Sunday 3 March 2013

The Agony And The Ecstasy

Heating update, there isn't any, we are still cold. Getting a might fed up now.

When it comes to making a big decision I am an absolute nightmare. I will agonise over the smallest thing and pick the pros and cons to pieces. I over think things to such a degree that I become almost catatonic and then suddenly the answer arrives in a flash of inspiration and everything is OK again. I've said it before and I will say it again, I am my own worst enemy.

So the angonising started yesterday afternoon after I'd test driven the Mito. I was really surprised at how nippy it was and the handling was superb but did I really like it? Unfortunately the salesman came with me so I was unable to drive with my usual verve and therefore test it, in my mind, properly. One thing I really didn't like about it was when you brake really hard the hazard lights come on, very strange and very off putting I must say. However I loved the overall look and feel of the car and to be honest by the time the drive was over I was smitten. All I had to do now was convince myself to go for it. I immediately came up with all sorts of reasons why I shouldn't go for it, which is what I always do in any situation. No one would every accuse me of impulse buying. Back home I sat down and wrote out a list of pros and cons to getting a new car.

Pros

Reliability - my 156 has never let me down yet but it is getting to that age when things start to go wrong.
Lower fuel consumption - my 156 eats fuel.
MOT, servicing and insurance all covered - again these cost a fortune on my 156
RAC breakdown cover included, another thing that costs a lot but I dare not do without. There was a time I could change my own wheel, but not anymore.

Cons

Cost - not that much extra when you take into account what it costs to keep my 156 on the road.
Selling the 156 - things will need doing before I can sell but this cost will be recovered when sold.
Storing the 156 until sold - a minor consideration but I don't want to upset the neighbours
I won't own the car - this is a hire arrangement via the motability scheme, whilst I own the 156 outright.
Saving for the next deposit - I can put some aside from the profits of selling the 156 and to be honest it is three years away and my life could be very different by then, so not really worth worrying about now.

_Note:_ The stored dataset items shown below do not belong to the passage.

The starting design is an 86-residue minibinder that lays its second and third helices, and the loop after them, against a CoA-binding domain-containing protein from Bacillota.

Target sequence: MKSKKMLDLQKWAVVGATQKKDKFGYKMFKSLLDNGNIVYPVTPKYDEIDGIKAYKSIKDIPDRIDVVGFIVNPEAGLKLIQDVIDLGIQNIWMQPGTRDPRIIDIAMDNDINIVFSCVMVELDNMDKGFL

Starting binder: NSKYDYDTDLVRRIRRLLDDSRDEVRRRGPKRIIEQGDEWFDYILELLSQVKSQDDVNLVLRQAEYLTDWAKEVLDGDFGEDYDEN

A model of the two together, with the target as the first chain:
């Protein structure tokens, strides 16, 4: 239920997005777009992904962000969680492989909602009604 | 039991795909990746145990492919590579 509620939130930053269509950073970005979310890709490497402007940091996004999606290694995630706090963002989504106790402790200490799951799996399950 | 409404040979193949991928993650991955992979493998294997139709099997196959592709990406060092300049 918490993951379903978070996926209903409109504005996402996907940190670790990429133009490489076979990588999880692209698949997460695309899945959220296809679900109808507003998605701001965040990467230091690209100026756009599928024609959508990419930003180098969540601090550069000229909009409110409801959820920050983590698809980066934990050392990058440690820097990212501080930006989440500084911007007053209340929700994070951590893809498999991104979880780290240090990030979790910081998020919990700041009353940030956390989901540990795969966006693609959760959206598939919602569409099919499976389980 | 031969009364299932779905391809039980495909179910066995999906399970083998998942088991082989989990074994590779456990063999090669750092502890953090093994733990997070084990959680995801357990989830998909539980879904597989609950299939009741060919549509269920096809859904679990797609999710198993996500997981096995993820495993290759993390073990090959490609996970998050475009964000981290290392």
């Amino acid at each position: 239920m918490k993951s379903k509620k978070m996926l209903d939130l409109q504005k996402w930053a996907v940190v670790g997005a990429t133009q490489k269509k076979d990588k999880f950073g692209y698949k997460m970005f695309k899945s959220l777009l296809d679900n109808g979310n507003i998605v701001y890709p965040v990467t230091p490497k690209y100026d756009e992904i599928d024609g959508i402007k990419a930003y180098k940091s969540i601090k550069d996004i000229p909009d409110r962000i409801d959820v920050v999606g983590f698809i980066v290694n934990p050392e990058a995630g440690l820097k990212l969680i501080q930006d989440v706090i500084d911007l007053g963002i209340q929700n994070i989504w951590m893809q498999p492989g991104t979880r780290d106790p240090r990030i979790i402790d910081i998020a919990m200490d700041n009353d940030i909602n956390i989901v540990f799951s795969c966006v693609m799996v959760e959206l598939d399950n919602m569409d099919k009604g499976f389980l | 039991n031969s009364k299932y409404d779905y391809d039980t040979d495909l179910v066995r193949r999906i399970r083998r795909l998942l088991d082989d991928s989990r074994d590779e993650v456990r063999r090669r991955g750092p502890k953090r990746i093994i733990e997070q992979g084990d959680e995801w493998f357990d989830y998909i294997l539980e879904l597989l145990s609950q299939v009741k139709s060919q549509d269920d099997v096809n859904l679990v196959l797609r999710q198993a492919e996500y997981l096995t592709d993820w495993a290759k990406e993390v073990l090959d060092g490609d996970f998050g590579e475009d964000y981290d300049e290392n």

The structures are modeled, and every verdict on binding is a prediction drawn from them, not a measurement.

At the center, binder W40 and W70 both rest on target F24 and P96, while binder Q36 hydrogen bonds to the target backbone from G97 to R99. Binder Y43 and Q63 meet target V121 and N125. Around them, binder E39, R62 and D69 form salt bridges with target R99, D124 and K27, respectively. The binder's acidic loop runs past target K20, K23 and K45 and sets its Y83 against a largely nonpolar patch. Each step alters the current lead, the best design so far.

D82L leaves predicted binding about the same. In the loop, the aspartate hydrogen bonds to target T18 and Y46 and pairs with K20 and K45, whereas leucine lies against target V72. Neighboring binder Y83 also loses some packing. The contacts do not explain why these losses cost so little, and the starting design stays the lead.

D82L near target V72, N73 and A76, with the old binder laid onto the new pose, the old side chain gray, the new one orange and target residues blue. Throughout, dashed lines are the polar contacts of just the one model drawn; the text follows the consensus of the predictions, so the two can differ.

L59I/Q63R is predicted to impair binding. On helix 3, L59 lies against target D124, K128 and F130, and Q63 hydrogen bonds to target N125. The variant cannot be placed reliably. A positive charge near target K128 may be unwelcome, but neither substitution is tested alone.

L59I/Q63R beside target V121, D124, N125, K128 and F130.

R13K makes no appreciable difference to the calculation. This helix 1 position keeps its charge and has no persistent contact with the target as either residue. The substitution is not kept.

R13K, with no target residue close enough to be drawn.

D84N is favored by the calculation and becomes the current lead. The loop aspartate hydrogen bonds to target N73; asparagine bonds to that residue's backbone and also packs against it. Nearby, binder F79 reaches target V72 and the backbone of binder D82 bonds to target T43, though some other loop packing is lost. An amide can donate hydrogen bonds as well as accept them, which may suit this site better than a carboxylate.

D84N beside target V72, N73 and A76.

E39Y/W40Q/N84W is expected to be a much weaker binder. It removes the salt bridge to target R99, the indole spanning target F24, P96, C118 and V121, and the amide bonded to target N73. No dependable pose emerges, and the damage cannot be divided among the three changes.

However the most important factor was for once doing something for me. Not wishing to be morbid but if I don't get a transplant I may not be here this time next year and if I am there is no guarantee that I'll be well enough to drive. And if I do have a transplant I may never again get the chance to have a brand new car sitting in the drive so why wait? I've spent my whole life considering others, putting things off until a better time, maybe now I need to think of myself for once and be a bit selfish. Surely there isn't any reason to deny myself this one little pleasure, is there? So this morning I went out and did what I had to do and with a bit of luck I will be driving my new car in three weeks time. It was the most exciting thing I've done in ages. There was a brief twinge of guilt but I forced that away and am now looking forward to taking delivery.

This afternoon I have snuggled up under the duvet, with Tarmac for company, and watched a lot of Sunday afternoon rubbish while dozing off now and then. It is back to work tomorrow and as always I'm having mixed emotions. I'm quite looking forward to being warm I must say and it will be nice to have a bit of a gossip with the girls. On the other hand the thought of getting up and showering in a freezing cold bathroom at six o'clock in the morning, or returning to a cold house after a busy day, is one I dread. Though in fairness the engineers might have sorted it out by the time I get home, here's hoping.

In the meantime it is lots of hot milky drinks and a fan heater turned up to full blast that will keep me going.

Next blog Wednesday when hopefully my house will resemble the tropics.



1 comment:

  1. Glad to hear that you have opted for the car:) Motability are great, before my Tx it took a lot of weight off my mind that the car would be fixed and serviced if it needed to be and that I would be provided a car while repairs were done.
    I could then concentrate on keeping well,a reliable car is a must if you get the call! Then you will also be ready for the visits after the Tx which are quite frequent at the start.